━━━━━ INPUT
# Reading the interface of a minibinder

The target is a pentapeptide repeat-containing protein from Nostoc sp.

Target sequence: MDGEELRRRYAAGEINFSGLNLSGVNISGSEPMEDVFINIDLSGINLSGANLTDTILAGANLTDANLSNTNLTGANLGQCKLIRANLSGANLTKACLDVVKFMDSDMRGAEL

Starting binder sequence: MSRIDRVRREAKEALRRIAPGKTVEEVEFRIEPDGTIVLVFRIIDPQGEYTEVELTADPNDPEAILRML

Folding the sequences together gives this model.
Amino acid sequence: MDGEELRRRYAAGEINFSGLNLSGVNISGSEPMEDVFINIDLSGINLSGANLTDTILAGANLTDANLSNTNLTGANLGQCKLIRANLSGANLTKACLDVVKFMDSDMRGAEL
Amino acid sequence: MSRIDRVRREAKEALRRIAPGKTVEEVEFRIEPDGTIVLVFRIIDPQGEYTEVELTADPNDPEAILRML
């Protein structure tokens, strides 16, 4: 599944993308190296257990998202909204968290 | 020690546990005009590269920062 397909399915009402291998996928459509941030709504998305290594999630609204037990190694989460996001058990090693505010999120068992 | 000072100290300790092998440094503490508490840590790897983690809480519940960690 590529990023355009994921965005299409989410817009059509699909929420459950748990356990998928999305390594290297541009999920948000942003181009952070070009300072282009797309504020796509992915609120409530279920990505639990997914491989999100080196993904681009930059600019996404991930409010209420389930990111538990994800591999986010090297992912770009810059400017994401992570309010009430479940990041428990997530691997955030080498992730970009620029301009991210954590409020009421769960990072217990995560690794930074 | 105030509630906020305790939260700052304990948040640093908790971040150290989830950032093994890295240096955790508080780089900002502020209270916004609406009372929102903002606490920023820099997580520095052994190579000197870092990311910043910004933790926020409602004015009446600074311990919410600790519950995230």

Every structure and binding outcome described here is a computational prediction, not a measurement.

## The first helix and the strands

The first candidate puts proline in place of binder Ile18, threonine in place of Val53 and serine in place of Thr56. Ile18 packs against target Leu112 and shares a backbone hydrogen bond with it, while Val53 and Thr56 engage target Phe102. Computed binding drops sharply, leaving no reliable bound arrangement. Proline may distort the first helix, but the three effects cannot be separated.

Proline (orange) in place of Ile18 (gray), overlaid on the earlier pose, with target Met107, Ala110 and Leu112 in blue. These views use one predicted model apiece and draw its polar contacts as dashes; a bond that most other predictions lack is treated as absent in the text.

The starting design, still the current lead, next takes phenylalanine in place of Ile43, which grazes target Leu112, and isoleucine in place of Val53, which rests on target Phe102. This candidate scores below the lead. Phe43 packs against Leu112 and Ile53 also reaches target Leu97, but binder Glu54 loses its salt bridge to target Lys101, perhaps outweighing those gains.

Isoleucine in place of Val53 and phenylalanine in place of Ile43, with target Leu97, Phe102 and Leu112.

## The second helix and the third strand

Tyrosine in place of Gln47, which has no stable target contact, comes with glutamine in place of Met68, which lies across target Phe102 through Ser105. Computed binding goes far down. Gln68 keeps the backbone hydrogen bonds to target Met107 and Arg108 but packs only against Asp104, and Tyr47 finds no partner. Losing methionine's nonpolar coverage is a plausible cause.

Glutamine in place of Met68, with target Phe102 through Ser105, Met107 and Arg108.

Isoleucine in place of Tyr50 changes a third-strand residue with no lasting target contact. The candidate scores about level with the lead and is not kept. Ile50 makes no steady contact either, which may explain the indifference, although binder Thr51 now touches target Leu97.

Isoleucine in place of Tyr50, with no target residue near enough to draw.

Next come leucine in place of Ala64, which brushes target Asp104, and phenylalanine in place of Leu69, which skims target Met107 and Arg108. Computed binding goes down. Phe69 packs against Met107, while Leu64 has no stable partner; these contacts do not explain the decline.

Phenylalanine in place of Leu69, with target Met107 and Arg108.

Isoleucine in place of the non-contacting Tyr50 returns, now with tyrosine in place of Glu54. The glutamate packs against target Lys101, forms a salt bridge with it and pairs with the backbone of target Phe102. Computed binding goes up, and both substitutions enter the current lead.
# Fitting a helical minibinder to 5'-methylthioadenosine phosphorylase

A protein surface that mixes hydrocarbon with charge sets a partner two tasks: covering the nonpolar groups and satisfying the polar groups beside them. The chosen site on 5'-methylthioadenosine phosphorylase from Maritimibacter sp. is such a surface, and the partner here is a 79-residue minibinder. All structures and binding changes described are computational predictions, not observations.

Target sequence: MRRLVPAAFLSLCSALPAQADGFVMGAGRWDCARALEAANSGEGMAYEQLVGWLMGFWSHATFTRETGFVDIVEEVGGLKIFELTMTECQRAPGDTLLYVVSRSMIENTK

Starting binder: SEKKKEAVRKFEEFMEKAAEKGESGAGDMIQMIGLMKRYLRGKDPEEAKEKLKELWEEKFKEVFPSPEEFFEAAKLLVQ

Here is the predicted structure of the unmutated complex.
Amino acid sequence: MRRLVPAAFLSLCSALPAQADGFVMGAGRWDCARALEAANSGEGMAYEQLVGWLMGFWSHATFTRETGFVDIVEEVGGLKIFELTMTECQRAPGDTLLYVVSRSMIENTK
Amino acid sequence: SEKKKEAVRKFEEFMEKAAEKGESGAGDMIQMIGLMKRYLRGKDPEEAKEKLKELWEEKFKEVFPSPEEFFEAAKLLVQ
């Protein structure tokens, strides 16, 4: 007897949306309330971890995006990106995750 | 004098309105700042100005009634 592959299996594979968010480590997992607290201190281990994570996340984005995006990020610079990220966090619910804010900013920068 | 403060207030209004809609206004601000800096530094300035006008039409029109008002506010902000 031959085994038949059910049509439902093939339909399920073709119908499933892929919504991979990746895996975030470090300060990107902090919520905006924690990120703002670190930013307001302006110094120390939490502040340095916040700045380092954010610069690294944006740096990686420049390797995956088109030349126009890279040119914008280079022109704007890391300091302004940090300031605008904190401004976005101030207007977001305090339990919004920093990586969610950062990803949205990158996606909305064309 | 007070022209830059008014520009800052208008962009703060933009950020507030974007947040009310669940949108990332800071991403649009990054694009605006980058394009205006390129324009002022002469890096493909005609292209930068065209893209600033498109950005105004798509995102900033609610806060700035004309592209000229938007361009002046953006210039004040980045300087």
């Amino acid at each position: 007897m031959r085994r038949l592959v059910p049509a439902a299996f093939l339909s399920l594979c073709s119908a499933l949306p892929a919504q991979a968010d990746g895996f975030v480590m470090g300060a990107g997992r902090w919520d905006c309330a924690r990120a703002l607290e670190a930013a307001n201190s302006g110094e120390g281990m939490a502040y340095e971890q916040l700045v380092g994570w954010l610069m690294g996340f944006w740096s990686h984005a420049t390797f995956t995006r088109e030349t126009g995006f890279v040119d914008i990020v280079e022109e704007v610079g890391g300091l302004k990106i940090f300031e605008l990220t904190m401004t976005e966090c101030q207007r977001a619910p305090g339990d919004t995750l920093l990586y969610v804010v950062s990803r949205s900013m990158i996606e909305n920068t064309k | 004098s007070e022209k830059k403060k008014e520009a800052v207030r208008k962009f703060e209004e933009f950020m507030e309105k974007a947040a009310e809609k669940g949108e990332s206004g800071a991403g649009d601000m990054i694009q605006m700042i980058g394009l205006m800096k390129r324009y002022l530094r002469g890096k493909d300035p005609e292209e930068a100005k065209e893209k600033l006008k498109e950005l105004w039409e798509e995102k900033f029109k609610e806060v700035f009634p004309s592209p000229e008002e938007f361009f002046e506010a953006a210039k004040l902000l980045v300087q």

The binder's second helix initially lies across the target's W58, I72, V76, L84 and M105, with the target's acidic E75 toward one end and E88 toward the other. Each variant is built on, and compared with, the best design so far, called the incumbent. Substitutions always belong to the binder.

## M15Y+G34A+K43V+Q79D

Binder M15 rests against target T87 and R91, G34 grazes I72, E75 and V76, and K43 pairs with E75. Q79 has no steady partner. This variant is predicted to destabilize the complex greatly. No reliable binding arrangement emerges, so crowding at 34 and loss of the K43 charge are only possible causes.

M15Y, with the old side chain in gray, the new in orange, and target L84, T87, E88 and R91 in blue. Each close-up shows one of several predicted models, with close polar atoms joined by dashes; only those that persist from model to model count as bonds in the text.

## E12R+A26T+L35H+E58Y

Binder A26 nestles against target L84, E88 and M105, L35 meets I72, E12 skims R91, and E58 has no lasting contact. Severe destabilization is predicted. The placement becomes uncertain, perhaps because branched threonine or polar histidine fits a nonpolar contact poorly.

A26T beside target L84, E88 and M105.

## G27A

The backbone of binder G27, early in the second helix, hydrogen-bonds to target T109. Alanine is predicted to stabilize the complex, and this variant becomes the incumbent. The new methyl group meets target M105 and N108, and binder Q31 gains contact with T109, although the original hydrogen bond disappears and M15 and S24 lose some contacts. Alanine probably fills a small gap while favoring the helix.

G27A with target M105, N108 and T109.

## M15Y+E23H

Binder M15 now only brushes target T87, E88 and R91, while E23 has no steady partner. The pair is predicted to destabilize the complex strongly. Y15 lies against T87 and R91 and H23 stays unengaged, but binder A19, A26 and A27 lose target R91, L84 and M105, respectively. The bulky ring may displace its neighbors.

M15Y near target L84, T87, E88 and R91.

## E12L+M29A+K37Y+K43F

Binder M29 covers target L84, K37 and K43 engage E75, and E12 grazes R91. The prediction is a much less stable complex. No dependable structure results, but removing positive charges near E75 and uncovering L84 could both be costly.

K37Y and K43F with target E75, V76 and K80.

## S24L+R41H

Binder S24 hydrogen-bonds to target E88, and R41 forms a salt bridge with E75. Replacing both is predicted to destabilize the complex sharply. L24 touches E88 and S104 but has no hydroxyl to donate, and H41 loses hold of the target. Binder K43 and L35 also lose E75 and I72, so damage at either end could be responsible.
━━━━━━━━━━
EXERCISE PROMPT: Go through the entries. Report every line that contains the word "MSRIDRVRREAKEALRRIAPGKTVEEVEFRIEPDGTIVLVFRIIDPQGEYTEVELTADPNDPEAILRML".

ANSWER TO THIS EXERCISE:
Starting binder sequence: MSRIDRVRREAKEALRRIAPGKTVEEVEFRIEPDGTIVLVFRIIDPQGEYTEVELTADPNDPEAILRML
Amino acid sequence: MSRIDRVRREAKEALRRIAPGKTVEEVEFRIEPDGTIVLVFRIIDPQGEYTEVELTADPNDPEAILRML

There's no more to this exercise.